AIM OF THE EXERCISE
Take the data from its first line. Print each line exactly until the line containing "Here is the" has been printed too.

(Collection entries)
<<<<

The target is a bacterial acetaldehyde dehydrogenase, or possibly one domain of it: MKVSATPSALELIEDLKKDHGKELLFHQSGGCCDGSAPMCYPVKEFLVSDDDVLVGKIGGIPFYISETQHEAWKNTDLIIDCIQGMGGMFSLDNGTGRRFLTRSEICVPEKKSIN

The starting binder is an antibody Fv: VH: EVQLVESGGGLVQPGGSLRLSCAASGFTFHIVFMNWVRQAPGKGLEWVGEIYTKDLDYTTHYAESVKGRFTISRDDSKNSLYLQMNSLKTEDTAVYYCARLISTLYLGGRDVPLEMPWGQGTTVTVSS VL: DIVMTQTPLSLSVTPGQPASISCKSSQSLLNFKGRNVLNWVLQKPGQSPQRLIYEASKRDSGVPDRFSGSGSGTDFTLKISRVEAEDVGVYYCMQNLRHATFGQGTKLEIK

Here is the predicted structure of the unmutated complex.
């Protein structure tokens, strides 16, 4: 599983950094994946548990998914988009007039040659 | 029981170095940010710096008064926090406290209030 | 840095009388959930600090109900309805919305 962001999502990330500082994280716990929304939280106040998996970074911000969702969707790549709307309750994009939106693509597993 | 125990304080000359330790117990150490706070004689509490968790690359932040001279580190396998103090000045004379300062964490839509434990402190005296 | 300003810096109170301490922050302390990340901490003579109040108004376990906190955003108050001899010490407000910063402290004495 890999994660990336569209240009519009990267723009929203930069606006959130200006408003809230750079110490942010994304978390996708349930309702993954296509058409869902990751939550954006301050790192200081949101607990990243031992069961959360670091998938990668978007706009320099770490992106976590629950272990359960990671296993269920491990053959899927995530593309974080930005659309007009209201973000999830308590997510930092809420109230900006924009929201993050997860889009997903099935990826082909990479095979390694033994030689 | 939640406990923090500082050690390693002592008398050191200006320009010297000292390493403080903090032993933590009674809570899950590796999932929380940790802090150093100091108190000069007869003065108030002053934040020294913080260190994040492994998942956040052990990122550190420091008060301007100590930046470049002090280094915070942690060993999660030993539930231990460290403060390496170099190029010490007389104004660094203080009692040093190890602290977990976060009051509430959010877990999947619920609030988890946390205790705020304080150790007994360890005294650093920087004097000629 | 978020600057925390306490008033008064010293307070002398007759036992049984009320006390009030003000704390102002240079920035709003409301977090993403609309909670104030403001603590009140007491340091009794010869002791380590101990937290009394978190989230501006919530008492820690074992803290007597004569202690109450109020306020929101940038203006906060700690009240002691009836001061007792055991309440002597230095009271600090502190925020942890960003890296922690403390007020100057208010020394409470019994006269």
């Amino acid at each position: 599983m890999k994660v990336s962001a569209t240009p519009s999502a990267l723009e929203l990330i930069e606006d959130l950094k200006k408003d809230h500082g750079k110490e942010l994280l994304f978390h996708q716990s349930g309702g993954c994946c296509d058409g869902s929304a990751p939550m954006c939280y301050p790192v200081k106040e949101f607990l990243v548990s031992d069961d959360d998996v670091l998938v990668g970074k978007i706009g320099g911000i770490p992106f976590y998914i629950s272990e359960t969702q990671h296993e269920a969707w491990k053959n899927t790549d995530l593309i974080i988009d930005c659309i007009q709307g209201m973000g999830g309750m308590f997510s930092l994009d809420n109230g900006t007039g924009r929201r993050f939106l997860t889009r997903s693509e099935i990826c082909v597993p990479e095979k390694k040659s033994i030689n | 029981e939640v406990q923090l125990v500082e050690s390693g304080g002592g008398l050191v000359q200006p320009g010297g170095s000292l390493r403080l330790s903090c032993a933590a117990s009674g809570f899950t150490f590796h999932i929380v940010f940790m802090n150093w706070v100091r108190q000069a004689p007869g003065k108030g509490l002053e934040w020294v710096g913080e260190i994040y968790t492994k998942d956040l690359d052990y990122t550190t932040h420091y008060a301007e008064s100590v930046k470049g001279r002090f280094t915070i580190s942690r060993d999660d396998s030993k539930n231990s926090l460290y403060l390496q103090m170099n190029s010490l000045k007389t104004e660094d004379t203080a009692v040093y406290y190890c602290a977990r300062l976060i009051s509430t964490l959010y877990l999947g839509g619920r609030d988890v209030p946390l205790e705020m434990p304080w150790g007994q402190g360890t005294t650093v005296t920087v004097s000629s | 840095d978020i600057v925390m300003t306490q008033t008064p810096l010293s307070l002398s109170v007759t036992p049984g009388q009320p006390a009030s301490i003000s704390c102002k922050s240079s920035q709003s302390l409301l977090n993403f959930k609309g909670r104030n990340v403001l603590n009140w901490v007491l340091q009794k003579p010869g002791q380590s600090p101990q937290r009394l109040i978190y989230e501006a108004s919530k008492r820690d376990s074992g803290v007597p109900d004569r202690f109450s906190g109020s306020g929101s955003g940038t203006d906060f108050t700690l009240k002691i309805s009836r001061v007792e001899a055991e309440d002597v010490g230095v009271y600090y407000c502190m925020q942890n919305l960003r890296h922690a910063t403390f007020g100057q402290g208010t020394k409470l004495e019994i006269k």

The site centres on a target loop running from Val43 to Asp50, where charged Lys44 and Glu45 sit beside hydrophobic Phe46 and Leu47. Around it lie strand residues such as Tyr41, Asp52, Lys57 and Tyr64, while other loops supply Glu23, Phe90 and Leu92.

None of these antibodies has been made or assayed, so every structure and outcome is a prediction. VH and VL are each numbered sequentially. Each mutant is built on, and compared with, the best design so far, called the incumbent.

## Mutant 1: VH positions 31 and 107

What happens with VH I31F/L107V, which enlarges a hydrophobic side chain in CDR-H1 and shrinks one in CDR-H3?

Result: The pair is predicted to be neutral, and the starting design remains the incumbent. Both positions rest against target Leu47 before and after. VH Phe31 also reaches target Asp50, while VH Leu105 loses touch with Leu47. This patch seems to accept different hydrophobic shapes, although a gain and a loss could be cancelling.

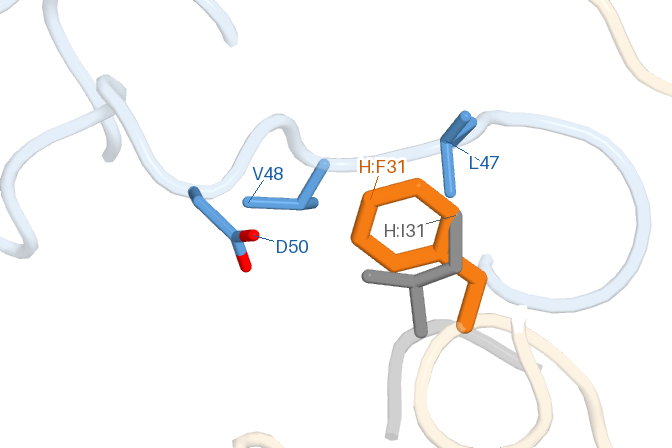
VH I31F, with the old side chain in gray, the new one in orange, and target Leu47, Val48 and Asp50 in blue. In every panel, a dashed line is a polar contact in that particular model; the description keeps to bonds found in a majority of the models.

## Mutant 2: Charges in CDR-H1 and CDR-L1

>>>>

SOLUTION TO THE EXERCISE
The target is a bacterial acetaldehyde dehydrogenase, or possibly one domain of it: MKVSATPSALELIEDLKKDHGKELLFHQSGGCCDGSAPMCYPVKEFLVSDDDVLVGKIGGIPFYISETQHEAWKNTDLIIDCIQGMGGMFSLDNGTGRRFLTRSEICVPEKKSIN

The starting binder is an antibody Fv: VH: EVQLVESGGGLVQPGGSLRLSCAASGFTFHIVFMNWVRQAPGKGLEWVGEIYTKDLDYTTHYAESVKGRFTISRDDSKNSLYLQMNSLKTEDTAVYYCARLISTLYLGGRDVPLEMPWGQGTTVTVSS VL: DIVMTQTPLSLSVTPGQPASISCKSSQSLLNFKGRNVLNWVLQKPGQSPQRLIYEASKRDSGVPDRFSGSGSGTDFTLKISRVEAEDVGVYYCMQNLRHATFGQGTKLEIK

Here is the predicted structure of the unmutated complex.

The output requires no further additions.